Catherine Boskowitz qui joue elle-même le rôle du journaliste a conçu son spectacle aussi comme un lieu de rencontre et de dialogue entre les deux artistes. C’est ce qui fait son originalité. Entre l’écrivain français d’une part qui s’était fait connaître par son goût pour les causes perdues comme le combat pour le retour chez eux des réfugiés palestiniens ou la révolte des Black Panthers contre le monde blanc, et le Congolais qui questionne dans ses créations les thèmes dérangeants de l’immigration, de la colonisation ou de la guerre, d’autre part.

La rencontre se fait de manière oblique, à travers des associations d’idées, des mises en abîme et des improvisations sur le vécu africain (colonisation, apprentissage du français) du comédien qui viennent s’imbriquer avec moult cris et fureur à l’intérieur des imprécations du « Saint Genet » sartrien. « En repassant par lui-même et par son propre vécu d’écrivain évoluant dans une ancienne colonie française, le comédien congolais creuse, ajoute Boskowitz, encore plus profondément les questions soulevées par Genet sur la norme, l’a langue, l’art décrire. »

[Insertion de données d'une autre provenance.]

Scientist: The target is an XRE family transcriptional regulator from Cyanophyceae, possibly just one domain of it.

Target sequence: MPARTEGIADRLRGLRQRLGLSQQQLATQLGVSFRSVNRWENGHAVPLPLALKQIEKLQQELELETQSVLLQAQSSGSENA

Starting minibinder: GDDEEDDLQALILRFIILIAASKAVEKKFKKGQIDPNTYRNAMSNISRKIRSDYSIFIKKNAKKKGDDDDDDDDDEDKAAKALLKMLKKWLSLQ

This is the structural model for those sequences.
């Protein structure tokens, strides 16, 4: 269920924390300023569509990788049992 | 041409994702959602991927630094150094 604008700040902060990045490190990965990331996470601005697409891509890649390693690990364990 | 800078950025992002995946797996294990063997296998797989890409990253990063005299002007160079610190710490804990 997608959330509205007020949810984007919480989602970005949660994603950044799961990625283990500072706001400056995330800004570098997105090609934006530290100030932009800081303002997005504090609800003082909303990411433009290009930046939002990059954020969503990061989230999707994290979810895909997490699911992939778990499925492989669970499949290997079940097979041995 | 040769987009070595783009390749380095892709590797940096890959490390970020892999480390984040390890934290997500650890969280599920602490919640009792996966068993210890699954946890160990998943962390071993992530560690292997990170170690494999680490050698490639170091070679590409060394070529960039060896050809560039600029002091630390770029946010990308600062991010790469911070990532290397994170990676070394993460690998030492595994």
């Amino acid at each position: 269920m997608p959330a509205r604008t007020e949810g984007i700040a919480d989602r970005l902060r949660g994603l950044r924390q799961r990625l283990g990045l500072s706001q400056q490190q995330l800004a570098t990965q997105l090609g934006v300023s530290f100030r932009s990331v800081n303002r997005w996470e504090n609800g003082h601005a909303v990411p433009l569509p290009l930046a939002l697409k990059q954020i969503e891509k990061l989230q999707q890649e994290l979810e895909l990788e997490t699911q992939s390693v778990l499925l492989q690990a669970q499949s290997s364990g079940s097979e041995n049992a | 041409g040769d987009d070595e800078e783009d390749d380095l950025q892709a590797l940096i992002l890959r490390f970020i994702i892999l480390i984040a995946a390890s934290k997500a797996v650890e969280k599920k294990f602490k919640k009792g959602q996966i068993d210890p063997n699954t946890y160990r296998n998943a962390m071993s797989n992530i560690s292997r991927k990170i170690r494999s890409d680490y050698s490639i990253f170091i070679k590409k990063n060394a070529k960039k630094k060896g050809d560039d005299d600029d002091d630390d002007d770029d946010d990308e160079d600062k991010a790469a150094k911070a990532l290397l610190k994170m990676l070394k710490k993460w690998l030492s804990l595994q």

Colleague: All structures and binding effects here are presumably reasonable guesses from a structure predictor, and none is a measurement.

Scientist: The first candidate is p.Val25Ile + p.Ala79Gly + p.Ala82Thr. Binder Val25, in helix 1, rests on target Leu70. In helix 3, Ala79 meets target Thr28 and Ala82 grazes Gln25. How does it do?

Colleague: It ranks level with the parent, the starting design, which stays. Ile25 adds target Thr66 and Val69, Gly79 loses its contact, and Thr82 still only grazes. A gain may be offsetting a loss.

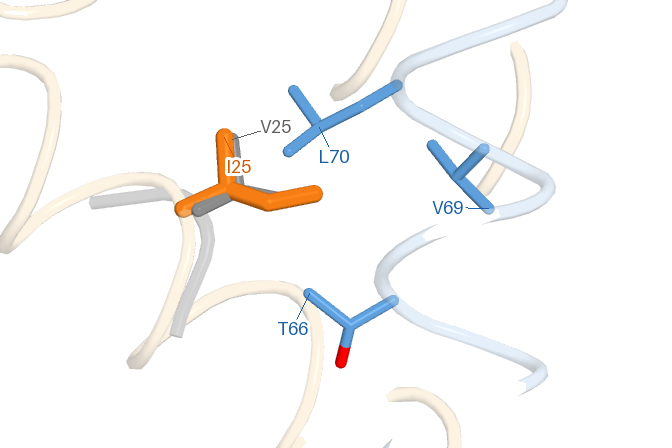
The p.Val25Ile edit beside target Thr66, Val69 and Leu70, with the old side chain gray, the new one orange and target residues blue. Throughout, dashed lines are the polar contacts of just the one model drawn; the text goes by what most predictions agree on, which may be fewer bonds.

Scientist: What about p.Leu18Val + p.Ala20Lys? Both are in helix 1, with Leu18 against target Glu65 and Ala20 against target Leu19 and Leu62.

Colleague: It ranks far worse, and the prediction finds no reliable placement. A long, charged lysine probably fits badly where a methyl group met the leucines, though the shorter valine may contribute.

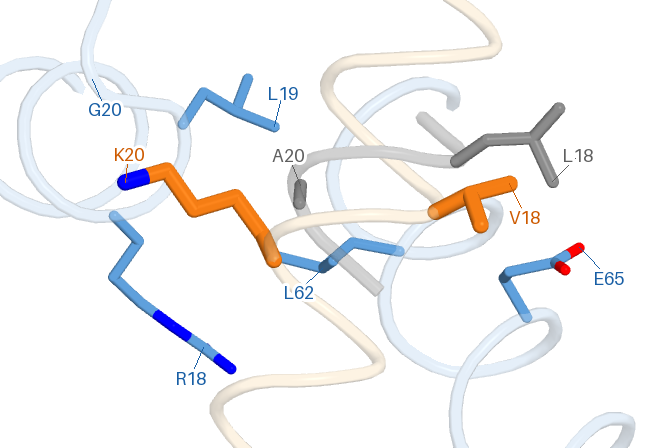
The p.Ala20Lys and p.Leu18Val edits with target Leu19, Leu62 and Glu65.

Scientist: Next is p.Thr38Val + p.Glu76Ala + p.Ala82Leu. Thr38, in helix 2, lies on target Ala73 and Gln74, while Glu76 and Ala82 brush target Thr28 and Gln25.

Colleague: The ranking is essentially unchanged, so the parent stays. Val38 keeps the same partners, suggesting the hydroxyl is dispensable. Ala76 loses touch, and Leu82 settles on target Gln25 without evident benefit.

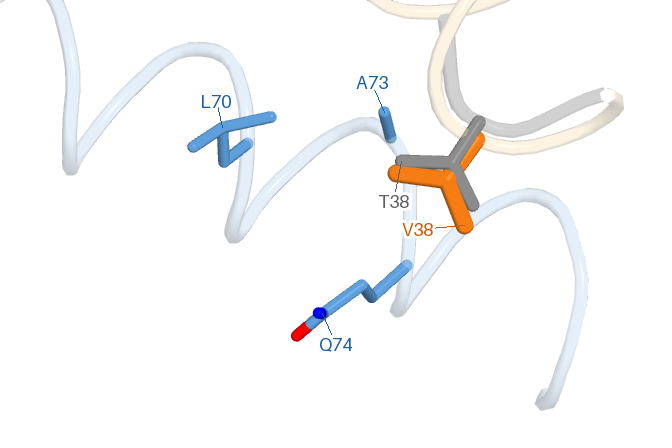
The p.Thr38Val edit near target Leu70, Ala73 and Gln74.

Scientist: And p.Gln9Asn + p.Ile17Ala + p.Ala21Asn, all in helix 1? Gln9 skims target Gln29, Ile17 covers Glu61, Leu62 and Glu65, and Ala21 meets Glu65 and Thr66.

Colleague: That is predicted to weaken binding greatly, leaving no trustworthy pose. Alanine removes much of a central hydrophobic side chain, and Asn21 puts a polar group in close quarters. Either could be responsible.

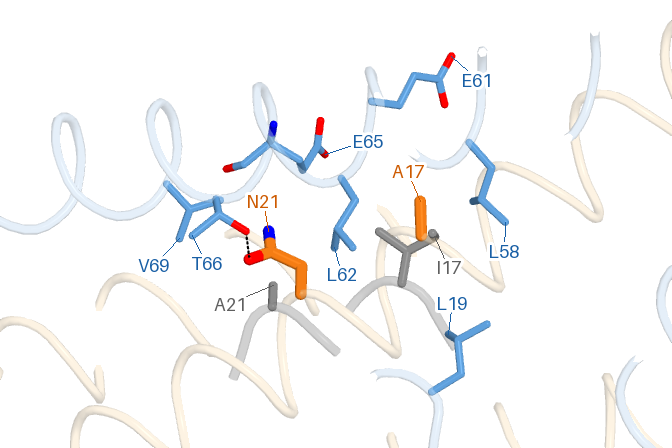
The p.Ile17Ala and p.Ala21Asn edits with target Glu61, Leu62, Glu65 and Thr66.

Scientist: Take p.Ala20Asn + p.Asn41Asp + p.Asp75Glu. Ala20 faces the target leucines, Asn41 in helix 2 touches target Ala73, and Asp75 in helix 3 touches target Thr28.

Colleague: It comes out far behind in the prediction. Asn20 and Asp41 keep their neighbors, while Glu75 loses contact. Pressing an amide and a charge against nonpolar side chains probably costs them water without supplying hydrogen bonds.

Ces transactions se déroulent sous les yeux médusés des spectateurs mis à contribution par des interpellations fréquentes de l’acteur. Et l’alchimie s’opère, entre deux mondes, deux visions et deux douleurs. Difficile de dire à quel moment exactement le Congo prend le relais de Mettray !


La Dernière Interview, pièce de Jean Genet, mise en scène par Catherine Boskowitz et interprétée par Dieudonné Niangouna et Catherine Boskowitz. Jusqu’au 23 février à la Maison des Métallos à Paris : 01 47 00 25 20.